▸ TASK GOAL
Look through the records, and wherever the string "only" turns up, copy out that line.

(Data entries)
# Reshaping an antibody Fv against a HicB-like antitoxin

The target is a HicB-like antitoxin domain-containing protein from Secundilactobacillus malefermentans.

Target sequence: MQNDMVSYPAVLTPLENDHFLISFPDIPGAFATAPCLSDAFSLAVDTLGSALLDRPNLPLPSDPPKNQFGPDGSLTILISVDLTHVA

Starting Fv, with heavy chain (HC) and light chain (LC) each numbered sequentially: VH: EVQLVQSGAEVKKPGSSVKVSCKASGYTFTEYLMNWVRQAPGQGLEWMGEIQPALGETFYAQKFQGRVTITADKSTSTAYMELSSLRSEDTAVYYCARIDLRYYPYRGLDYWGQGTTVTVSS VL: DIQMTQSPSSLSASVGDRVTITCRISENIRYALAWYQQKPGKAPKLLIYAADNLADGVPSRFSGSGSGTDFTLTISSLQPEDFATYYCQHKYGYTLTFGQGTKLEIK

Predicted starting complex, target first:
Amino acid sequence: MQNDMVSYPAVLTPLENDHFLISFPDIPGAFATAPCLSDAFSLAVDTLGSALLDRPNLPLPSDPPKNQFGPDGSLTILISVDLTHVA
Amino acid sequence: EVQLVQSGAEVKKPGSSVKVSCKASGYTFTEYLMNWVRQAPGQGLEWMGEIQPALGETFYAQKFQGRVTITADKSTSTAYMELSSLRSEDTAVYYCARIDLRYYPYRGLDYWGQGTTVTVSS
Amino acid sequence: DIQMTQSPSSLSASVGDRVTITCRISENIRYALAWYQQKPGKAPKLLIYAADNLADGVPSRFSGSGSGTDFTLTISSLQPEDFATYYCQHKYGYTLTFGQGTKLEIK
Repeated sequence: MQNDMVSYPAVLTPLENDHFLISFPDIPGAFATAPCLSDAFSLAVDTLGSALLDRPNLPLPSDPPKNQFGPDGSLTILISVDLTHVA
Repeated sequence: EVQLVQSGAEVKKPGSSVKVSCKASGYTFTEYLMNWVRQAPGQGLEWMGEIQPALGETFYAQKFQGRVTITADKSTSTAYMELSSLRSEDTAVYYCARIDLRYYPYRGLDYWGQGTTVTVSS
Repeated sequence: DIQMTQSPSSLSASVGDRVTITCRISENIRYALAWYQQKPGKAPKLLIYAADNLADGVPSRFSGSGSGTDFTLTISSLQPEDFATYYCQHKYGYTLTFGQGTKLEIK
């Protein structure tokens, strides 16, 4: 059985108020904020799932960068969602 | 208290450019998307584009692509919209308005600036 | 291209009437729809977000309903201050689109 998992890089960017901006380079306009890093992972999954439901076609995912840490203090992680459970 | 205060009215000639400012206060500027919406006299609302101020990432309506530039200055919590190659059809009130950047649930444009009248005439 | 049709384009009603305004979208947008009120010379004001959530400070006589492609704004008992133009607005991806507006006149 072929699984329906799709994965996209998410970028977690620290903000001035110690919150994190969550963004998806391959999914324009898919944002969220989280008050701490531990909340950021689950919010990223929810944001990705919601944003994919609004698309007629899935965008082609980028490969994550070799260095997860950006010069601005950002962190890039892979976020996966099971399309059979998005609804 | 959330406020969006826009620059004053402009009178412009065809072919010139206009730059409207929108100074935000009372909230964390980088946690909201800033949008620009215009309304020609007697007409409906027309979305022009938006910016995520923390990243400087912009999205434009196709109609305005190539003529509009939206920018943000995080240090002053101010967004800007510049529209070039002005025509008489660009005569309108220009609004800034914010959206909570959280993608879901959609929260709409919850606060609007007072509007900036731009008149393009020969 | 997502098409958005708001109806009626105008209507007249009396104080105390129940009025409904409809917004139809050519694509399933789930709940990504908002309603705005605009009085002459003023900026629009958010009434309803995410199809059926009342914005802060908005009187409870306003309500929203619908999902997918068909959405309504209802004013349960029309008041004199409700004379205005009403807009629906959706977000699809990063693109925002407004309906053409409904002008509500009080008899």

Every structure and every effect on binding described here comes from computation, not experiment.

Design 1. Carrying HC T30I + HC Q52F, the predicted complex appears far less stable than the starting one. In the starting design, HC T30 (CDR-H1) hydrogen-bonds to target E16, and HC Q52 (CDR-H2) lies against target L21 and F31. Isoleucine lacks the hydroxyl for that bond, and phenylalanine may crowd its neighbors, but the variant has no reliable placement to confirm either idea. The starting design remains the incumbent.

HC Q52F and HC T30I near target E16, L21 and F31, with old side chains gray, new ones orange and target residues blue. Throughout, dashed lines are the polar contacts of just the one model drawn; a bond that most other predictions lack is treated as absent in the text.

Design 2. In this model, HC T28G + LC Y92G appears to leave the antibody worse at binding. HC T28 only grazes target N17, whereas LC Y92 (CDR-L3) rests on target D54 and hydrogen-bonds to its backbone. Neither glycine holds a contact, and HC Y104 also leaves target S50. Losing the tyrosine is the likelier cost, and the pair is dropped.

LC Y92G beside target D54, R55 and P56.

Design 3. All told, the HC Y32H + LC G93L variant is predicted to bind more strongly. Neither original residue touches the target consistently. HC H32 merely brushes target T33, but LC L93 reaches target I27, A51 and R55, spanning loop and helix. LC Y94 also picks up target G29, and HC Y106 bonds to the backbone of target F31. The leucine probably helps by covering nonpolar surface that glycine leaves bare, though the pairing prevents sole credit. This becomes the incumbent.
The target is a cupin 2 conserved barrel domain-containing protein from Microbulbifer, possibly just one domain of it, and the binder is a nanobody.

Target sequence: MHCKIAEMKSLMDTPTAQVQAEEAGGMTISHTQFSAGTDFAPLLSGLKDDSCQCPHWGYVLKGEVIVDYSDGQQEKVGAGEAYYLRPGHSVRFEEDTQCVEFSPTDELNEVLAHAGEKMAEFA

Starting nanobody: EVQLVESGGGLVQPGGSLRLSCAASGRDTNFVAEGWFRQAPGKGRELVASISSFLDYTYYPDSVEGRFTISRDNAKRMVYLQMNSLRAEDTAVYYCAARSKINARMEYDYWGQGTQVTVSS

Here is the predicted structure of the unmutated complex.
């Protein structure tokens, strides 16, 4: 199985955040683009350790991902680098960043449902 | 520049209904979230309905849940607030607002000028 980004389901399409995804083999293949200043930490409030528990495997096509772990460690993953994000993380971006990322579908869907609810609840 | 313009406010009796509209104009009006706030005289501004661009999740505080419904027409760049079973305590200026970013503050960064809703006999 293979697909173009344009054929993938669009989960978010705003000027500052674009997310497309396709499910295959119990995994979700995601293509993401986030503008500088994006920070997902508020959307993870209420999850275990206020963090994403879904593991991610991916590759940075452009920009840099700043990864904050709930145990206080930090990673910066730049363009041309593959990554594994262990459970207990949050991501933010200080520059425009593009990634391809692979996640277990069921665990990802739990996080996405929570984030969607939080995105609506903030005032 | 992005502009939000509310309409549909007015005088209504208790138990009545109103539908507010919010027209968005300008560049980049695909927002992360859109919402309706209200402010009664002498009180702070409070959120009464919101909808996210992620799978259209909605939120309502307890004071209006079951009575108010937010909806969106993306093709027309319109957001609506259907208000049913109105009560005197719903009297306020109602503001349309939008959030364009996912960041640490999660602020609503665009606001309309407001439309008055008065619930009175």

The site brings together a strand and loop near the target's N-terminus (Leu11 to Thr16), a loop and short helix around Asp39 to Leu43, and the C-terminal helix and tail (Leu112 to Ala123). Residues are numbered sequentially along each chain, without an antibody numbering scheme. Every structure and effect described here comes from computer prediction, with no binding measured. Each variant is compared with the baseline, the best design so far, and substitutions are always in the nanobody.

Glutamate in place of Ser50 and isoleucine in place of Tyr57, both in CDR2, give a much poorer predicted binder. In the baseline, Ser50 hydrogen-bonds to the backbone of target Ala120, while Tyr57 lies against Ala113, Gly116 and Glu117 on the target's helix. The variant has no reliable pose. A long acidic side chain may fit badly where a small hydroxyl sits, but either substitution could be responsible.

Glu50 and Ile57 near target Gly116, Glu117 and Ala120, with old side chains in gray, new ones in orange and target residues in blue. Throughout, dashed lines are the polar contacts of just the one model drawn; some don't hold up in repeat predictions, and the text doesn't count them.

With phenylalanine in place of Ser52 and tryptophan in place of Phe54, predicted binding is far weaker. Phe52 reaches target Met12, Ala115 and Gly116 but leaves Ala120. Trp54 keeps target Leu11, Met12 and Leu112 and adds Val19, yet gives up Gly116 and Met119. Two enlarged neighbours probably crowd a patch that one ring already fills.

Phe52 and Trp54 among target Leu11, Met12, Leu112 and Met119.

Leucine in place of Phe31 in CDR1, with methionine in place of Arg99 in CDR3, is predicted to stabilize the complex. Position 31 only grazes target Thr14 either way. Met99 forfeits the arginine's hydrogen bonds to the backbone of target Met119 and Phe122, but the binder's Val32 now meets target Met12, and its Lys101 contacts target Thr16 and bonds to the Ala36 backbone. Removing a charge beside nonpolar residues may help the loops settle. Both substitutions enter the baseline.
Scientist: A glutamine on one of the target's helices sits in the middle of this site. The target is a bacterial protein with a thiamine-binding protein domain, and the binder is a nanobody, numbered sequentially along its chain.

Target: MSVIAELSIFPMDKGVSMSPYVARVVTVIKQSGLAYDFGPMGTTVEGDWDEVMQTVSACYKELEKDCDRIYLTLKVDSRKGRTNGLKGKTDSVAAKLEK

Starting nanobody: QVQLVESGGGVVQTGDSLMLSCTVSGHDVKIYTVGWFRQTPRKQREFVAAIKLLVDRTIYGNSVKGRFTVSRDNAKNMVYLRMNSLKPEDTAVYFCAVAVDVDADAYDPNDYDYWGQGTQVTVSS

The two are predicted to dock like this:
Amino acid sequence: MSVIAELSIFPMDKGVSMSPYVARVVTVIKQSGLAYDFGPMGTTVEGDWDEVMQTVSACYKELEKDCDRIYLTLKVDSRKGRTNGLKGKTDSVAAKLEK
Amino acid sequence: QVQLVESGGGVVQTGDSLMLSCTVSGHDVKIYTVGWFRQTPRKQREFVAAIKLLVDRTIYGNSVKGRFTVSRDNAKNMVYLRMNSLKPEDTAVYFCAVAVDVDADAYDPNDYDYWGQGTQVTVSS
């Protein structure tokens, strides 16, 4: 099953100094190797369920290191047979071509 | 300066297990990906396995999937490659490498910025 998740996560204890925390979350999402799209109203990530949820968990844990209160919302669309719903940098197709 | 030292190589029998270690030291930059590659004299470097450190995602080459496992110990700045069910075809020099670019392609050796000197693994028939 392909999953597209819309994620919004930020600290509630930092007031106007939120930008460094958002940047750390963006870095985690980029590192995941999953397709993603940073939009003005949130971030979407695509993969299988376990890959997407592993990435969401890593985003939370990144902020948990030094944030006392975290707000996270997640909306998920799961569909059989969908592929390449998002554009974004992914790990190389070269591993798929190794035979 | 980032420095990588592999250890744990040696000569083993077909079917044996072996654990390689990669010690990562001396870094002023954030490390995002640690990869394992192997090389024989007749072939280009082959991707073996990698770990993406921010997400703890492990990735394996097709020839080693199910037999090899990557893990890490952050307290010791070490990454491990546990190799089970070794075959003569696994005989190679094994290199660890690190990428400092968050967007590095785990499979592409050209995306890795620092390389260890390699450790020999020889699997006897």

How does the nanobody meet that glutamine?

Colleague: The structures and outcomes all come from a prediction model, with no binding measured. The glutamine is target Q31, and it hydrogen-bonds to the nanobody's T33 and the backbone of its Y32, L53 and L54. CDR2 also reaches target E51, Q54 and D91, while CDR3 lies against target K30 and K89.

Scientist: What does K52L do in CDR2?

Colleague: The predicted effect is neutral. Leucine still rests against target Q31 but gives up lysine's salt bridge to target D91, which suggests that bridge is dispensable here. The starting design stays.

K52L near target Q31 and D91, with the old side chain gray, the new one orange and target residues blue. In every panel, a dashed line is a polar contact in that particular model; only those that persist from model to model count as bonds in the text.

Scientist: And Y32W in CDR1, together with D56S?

▸ SOLUTION FOR THIS EXERCISE
Design 2. In this model, HC T28G + LC Y92G appears to leave the antibody worse at binding. HC T28 only grazes target N17, whereas LC Y92 (CDR-L3) rests on target D54 and hydrogen-bonds to its backbone. Neither glycine holds a contact, and HC Y104 also leaves target S50. Losing the tyrosine is the likelier cost, and the pair is dropped.
Leucine in place of Phe31 in CDR1, with methionine in place of Arg99 in CDR3, is predicted to stabilize the complex. Position 31 only grazes target Thr14 either way. Met99 forfeits the arginine's hydrogen bonds to the backbone of target Met119 and Phe122, but the binder's Val32 now meets target Met12, and its Lys101 contacts target Thr16 and bonds to the Ala36 backbone. Removing a charge beside nonpolar residues may help the loops settle. Both substitutions enter the baseline.
K52L near target Q31 and D91, with the old side chain gray, the new one orange and target residues blue. In every panel, a dashed line is a polar contact in that particular model; only those that persist from model to model count as bonds in the text.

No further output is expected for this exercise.